Jared calls him again, at around the same time, late night or early morning, either/or when you’re not really asleep, anyway. He picks up this time.

“You’re in LA now, right?” Jared asks by way of greeting.

“Yeah, yeah. Just got in tonight. Oh, sorry, the flight got in okay.”

Jared laughs, quick and low. “Didn’t call to check up on you -- I’m not your damn mother -- but that’s good. You - you weren’t sleeping, were you?”

“Nah. The apartment’s weird. I don’t remember why I got it. Do you? I think I hate it.”

“You hate everything, Jen.”

“Yeah.”

“Hey, would you… what are you… I’m not doing anything, can’t sleep. Any chance I can hate the apartment? With you?”

Jensen softens at the words, feels little pieces slipping back into place that haven’t been sitting right for a while. It’s not the end of everything. This is a change they can maybe make, and it doesn’t have to be a discussion, a big thing. Maybe. “Yeah, of course. C’mon over. You’re not too tired to drive?”

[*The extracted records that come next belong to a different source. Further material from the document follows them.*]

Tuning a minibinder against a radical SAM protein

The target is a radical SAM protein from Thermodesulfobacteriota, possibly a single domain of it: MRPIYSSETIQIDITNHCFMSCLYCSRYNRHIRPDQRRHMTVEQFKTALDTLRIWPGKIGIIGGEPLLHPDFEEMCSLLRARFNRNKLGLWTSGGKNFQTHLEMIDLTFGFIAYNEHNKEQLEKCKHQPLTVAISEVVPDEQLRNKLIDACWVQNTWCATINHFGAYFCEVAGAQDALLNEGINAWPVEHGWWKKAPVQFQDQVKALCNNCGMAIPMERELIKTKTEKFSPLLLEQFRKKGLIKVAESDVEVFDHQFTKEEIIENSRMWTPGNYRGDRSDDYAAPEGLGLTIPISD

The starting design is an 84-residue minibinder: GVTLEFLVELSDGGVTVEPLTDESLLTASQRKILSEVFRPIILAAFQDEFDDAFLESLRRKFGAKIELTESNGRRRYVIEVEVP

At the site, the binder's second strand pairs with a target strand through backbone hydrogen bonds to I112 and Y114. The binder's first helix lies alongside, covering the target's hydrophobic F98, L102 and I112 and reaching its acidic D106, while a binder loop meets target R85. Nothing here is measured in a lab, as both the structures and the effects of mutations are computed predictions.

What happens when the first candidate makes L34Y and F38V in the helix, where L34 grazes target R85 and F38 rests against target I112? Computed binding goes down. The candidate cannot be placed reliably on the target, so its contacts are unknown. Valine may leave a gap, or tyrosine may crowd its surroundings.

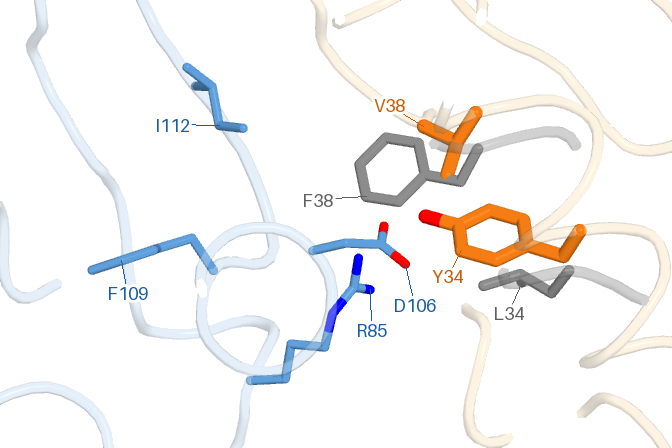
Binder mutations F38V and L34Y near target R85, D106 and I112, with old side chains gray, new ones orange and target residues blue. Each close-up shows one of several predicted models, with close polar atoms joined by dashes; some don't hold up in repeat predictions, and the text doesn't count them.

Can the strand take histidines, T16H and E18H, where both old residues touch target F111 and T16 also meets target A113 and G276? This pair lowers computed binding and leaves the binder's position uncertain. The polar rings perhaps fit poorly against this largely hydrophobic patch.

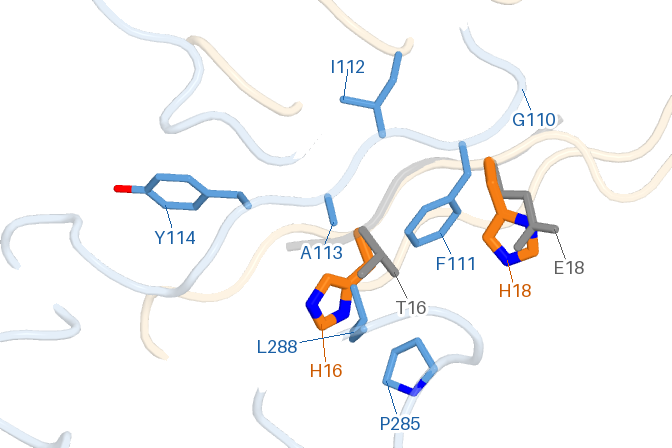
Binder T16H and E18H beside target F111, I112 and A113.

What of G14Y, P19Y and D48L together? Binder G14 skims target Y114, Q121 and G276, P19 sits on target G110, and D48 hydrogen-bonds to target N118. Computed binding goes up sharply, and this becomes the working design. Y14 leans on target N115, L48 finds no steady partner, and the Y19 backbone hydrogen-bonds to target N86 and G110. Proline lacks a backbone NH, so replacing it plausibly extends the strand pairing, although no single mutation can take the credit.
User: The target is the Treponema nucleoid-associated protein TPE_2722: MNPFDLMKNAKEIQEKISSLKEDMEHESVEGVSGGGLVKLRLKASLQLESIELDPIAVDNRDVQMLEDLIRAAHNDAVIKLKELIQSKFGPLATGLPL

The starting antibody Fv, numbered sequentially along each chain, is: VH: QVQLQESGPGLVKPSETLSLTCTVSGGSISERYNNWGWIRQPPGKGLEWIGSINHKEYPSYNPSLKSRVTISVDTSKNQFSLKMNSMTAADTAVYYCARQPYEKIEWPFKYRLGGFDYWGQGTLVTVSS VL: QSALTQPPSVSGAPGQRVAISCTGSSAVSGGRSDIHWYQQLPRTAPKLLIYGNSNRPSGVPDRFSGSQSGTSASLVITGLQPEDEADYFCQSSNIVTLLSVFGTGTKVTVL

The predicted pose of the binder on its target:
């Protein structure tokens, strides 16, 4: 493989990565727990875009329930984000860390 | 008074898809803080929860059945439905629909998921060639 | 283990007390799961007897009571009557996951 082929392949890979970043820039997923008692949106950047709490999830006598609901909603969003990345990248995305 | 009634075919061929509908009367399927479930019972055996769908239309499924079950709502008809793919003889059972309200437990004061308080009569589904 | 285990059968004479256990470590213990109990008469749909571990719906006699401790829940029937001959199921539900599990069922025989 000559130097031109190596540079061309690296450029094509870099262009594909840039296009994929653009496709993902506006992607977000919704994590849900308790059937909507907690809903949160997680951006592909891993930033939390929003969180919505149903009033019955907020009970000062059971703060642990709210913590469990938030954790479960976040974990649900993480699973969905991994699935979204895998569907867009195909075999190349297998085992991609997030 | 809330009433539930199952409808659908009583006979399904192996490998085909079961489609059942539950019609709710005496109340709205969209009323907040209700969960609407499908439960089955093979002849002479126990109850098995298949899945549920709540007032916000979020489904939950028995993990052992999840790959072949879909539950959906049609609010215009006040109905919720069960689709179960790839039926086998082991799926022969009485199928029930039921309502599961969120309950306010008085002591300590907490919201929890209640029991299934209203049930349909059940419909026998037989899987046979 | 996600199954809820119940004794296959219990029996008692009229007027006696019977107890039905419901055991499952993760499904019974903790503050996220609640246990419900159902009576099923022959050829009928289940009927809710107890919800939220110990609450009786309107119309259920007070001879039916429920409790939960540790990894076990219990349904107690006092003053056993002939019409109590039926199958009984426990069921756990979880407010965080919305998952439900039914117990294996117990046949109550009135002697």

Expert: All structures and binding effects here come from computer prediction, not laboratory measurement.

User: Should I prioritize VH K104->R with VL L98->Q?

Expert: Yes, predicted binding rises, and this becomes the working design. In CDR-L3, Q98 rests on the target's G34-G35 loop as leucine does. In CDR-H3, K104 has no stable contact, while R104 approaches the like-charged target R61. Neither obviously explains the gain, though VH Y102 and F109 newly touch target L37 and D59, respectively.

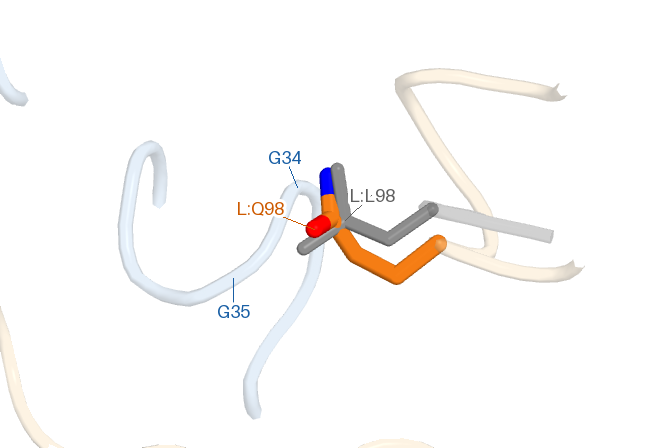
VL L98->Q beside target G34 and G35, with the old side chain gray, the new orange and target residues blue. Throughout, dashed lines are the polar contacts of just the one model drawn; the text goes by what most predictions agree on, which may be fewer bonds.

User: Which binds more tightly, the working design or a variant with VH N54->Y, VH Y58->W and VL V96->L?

“Nah, and it’s not far. I’ll see you soon.”

Twenty minutes later, Jared is there, face translucent with tiredness in likely mirror of Jensen’s own. They stare at each other without speaking for a full minute before Jared moves, comes around behind him and wraps his big hands around Jensen’s hips, rests his chin on Jensen’s shoulder. Jensen doesn’t move, just stands there and lets himself be aware of every inch of Jared’s body against his.

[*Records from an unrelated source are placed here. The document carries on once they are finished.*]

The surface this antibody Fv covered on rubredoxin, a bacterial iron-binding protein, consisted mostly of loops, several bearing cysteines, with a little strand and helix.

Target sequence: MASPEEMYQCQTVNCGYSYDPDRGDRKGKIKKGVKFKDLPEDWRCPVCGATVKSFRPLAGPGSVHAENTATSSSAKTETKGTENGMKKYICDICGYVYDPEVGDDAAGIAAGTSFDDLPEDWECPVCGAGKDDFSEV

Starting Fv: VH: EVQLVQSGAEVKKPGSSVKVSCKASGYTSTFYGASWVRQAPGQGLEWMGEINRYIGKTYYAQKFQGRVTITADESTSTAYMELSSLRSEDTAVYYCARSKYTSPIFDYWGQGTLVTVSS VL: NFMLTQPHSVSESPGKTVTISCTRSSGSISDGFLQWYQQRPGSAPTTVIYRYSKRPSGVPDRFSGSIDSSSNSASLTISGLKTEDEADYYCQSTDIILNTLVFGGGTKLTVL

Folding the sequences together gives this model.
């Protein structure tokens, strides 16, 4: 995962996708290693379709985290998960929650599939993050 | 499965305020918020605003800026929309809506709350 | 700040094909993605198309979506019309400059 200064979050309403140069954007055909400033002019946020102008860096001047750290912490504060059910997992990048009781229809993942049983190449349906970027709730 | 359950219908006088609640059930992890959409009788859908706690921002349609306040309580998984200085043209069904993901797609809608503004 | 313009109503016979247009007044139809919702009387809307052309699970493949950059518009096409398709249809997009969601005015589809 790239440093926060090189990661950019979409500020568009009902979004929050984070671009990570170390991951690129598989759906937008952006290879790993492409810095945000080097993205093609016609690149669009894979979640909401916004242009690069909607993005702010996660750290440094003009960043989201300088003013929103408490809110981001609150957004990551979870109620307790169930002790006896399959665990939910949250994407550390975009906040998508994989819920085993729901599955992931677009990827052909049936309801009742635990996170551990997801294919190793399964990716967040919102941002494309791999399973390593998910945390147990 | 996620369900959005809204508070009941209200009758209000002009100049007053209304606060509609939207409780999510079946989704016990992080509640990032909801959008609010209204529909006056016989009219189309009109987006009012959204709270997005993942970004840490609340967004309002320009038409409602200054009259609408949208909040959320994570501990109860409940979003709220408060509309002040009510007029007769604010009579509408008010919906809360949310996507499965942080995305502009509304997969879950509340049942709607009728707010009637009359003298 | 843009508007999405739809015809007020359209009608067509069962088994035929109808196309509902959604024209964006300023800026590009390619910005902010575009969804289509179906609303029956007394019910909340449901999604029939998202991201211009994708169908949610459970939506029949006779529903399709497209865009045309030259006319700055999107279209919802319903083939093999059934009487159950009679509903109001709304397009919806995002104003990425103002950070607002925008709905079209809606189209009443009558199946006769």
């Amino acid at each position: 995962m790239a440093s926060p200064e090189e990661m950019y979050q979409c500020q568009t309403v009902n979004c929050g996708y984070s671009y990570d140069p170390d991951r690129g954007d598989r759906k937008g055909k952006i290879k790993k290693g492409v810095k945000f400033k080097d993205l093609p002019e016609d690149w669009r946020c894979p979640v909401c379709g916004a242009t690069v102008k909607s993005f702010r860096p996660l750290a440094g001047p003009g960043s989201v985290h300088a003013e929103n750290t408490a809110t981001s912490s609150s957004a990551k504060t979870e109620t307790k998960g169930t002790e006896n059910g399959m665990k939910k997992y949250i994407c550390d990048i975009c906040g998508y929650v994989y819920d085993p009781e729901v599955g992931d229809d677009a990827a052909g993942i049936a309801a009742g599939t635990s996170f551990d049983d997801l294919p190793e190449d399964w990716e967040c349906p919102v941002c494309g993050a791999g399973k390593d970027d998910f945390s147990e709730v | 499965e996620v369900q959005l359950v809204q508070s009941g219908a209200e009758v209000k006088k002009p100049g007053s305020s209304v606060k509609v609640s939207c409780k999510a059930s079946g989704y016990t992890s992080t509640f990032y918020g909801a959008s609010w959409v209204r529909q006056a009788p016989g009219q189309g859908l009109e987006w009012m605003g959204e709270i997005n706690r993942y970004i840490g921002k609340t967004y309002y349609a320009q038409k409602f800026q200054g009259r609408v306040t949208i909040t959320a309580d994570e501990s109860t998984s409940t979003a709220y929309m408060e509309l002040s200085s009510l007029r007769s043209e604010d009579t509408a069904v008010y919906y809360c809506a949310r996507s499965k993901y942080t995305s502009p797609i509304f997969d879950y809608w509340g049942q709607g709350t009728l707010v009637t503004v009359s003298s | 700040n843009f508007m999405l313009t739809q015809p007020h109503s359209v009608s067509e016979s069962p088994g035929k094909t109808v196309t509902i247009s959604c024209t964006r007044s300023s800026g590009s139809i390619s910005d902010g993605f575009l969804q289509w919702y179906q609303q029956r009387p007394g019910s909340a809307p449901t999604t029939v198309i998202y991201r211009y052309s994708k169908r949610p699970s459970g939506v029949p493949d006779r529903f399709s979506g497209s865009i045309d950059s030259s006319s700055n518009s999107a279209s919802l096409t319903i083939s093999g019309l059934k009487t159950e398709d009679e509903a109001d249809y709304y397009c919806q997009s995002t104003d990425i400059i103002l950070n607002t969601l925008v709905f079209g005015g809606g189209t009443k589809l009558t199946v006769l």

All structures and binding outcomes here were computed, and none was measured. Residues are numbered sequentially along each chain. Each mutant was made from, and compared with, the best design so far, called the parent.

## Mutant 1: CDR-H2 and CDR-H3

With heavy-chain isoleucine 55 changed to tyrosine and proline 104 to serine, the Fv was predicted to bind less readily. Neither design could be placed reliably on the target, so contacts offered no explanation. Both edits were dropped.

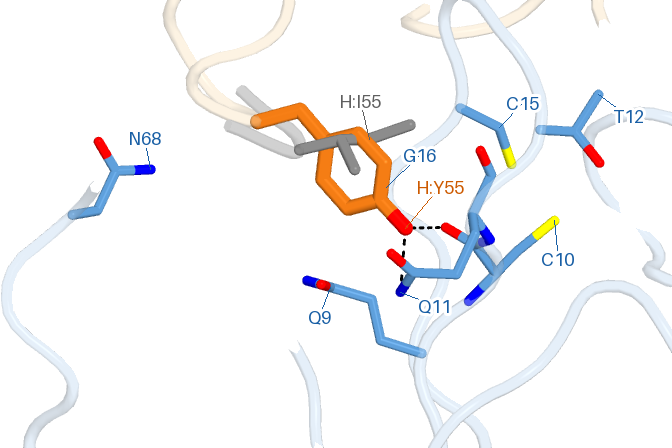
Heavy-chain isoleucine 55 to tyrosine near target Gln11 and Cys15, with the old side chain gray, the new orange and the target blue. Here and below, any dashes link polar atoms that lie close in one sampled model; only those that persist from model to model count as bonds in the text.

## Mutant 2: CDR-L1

Jared kisses his way up Jensen’s neck to his mouth. They make their way to the bedroom intertwined, tumble on the bed in a tangle of limbs and stiff cotton, and Jared pulls a face when his skin comes into contact with the sheets. He curls into Jensen under the offending covers and falls asleep right away, as always. Jensen burrows his head into the crook of Jared’s neck, adjusts his breaths to match Jared’s gentle snores. It takes all of four minutes for him to fall fast asleep. He doesn’t wake until late the next morning, warm and comfortable, Jared’s arm resting loosely across his hips.